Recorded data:
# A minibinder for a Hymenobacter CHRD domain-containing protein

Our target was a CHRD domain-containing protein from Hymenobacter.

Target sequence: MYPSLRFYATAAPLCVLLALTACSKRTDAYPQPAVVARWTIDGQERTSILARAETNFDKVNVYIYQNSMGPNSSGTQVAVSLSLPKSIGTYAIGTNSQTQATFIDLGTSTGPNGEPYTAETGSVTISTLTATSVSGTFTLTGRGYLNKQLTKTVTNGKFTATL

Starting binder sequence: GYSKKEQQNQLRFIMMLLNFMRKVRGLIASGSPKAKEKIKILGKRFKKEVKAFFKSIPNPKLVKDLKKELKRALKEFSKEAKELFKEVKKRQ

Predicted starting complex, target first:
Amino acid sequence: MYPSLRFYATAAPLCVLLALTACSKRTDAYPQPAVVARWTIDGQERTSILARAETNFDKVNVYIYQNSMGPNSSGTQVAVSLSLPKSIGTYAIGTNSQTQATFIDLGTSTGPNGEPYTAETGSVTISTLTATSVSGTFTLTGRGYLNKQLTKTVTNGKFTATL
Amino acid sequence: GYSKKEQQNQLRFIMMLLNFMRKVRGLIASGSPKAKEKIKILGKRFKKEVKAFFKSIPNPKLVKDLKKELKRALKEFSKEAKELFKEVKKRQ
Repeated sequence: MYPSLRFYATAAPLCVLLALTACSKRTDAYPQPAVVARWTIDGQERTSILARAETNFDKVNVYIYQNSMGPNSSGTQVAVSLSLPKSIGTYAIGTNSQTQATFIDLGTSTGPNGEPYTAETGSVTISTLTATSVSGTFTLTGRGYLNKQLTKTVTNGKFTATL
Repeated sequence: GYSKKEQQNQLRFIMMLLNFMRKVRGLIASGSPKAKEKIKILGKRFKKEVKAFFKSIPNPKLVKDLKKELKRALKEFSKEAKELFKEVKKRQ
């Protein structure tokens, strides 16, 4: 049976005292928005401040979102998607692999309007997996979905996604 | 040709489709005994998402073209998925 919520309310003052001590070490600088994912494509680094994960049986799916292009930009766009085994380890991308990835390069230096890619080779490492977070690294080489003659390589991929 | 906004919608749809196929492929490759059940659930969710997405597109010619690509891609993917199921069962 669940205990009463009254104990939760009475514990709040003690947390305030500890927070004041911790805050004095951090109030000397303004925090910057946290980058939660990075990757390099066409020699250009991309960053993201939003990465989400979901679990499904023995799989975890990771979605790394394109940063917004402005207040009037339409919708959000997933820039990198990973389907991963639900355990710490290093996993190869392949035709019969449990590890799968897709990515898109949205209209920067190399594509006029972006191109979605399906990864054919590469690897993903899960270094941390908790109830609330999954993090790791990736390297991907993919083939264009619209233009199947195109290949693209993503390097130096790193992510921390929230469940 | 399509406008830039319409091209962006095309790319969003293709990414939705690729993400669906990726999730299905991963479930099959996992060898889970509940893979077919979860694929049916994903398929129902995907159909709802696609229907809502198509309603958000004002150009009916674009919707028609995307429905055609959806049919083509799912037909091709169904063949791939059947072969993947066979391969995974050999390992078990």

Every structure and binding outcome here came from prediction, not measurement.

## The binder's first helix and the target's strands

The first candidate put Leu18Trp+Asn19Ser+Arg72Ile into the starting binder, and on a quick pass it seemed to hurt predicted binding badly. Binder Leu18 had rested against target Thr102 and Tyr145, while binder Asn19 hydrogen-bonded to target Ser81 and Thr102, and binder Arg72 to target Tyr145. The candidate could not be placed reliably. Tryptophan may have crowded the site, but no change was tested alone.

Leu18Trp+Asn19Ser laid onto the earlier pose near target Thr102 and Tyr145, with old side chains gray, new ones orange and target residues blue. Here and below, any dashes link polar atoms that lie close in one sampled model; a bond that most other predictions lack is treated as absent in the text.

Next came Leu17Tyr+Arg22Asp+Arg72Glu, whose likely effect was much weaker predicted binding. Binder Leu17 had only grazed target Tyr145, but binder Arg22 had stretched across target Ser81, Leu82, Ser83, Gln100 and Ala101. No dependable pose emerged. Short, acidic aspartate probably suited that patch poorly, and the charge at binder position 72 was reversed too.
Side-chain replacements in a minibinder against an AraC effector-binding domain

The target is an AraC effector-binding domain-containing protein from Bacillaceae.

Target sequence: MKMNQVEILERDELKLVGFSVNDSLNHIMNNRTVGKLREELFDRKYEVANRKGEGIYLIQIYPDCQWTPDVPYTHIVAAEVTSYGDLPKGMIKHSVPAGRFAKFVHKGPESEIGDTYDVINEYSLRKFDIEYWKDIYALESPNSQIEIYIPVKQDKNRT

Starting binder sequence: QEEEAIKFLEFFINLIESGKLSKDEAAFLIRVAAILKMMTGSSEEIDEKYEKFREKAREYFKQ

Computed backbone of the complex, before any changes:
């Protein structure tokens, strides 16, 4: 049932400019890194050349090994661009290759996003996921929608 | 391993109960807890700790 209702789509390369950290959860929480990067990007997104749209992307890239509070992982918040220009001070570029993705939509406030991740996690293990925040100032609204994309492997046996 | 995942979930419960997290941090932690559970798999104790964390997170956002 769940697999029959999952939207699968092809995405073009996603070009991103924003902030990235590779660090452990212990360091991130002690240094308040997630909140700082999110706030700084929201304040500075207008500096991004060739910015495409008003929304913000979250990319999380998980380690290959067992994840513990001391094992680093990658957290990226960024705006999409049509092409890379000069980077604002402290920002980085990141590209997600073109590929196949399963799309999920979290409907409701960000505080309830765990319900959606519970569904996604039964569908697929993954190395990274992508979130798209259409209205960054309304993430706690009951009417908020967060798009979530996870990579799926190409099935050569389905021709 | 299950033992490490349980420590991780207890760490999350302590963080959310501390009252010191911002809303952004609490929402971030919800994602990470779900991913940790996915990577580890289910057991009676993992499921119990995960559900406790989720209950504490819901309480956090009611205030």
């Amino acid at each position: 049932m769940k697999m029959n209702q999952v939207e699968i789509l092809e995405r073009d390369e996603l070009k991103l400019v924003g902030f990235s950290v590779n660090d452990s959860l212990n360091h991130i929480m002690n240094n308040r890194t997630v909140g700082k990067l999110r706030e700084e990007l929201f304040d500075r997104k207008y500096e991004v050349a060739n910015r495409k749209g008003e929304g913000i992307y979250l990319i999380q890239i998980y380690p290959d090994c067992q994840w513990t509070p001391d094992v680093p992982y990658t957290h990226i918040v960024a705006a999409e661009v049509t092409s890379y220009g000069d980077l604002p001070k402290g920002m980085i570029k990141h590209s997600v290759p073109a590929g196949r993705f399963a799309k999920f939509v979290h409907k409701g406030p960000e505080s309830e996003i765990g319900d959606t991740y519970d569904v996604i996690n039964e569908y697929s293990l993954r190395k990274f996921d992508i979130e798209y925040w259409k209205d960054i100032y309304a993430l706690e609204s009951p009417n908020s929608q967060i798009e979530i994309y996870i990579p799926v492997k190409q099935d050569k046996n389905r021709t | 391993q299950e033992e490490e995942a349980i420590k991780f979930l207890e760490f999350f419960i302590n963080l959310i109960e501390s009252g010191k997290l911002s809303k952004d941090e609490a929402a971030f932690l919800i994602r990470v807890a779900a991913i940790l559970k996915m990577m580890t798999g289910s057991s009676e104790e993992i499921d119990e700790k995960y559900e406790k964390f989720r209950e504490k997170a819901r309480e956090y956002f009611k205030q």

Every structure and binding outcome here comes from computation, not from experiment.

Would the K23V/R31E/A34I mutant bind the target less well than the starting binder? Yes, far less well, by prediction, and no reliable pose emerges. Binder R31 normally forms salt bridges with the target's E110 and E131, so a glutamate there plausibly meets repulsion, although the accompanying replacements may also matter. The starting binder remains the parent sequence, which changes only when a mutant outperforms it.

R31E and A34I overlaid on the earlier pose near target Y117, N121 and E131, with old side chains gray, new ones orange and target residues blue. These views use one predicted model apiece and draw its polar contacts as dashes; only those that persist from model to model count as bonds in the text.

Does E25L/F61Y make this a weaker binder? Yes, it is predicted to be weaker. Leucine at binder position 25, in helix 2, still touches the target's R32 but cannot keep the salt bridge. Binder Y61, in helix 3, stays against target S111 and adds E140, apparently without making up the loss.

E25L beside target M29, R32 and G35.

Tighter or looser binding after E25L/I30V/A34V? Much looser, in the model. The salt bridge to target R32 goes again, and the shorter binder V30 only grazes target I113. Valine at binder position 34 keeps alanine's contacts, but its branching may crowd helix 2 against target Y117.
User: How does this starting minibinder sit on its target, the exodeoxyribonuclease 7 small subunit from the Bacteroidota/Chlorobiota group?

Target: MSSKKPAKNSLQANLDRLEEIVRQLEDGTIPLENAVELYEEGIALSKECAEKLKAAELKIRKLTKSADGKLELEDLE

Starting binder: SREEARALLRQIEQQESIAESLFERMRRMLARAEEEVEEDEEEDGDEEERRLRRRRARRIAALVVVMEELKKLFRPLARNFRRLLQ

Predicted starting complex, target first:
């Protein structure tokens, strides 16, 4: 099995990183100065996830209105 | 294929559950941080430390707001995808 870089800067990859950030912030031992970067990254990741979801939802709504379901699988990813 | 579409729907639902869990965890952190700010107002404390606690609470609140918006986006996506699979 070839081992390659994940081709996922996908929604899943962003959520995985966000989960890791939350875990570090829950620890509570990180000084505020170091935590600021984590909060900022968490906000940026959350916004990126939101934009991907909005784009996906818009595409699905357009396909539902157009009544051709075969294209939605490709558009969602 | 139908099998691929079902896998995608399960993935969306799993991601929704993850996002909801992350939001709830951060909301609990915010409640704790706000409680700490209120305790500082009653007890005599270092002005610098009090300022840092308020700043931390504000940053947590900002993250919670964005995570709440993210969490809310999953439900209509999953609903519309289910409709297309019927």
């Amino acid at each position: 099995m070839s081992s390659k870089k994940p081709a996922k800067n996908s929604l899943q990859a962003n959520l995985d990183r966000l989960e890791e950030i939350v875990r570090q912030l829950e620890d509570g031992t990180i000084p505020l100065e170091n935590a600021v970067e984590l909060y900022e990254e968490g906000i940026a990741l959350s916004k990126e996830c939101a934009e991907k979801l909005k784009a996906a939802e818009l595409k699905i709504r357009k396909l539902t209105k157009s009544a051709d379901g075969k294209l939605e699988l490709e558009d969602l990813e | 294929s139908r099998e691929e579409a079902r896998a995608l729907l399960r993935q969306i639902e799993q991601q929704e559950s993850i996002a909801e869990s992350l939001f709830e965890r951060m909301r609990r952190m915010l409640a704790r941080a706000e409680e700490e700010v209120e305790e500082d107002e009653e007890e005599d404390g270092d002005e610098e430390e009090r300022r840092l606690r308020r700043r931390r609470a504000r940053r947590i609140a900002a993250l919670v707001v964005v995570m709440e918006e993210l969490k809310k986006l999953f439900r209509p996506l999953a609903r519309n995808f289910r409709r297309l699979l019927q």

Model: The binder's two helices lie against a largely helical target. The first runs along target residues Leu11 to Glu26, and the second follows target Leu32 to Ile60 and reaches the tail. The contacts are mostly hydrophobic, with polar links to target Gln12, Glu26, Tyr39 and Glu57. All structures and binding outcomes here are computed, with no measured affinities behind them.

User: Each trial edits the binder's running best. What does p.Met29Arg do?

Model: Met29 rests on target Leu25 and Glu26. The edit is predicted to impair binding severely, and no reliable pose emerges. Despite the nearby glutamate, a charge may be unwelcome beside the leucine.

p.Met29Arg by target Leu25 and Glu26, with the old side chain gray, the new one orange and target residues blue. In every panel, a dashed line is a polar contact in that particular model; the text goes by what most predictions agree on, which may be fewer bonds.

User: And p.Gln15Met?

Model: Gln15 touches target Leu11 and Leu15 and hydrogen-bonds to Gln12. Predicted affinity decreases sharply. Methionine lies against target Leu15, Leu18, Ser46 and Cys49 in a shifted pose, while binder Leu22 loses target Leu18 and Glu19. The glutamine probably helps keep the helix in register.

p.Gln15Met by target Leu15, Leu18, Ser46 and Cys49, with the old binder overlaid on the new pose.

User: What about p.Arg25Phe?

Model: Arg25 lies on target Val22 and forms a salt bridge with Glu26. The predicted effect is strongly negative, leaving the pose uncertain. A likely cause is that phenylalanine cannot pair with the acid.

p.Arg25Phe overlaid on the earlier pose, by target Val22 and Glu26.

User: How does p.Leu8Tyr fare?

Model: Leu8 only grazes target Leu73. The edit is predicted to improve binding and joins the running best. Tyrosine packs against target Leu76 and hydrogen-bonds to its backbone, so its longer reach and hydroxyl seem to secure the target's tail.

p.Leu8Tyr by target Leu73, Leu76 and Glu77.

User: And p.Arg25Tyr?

WORK ORDER:
Using the records above, find and show each line with the string "this".

RESPONSE:
Does E25L/F61Y make this a weaker binder? Yes, it is predicted to be weaker. Leucine at binder position 25, in helix 2, still touches the target's R32 but cannot keep the salt bridge. Binder Y61, in helix 3, stays against target S111 and adds E140, apparently without making up the loss.
User: How does this starting minibinder sit on its target, the exodeoxyribonuclease 7 small subunit from the Bacteroidota/Chlorobiota group?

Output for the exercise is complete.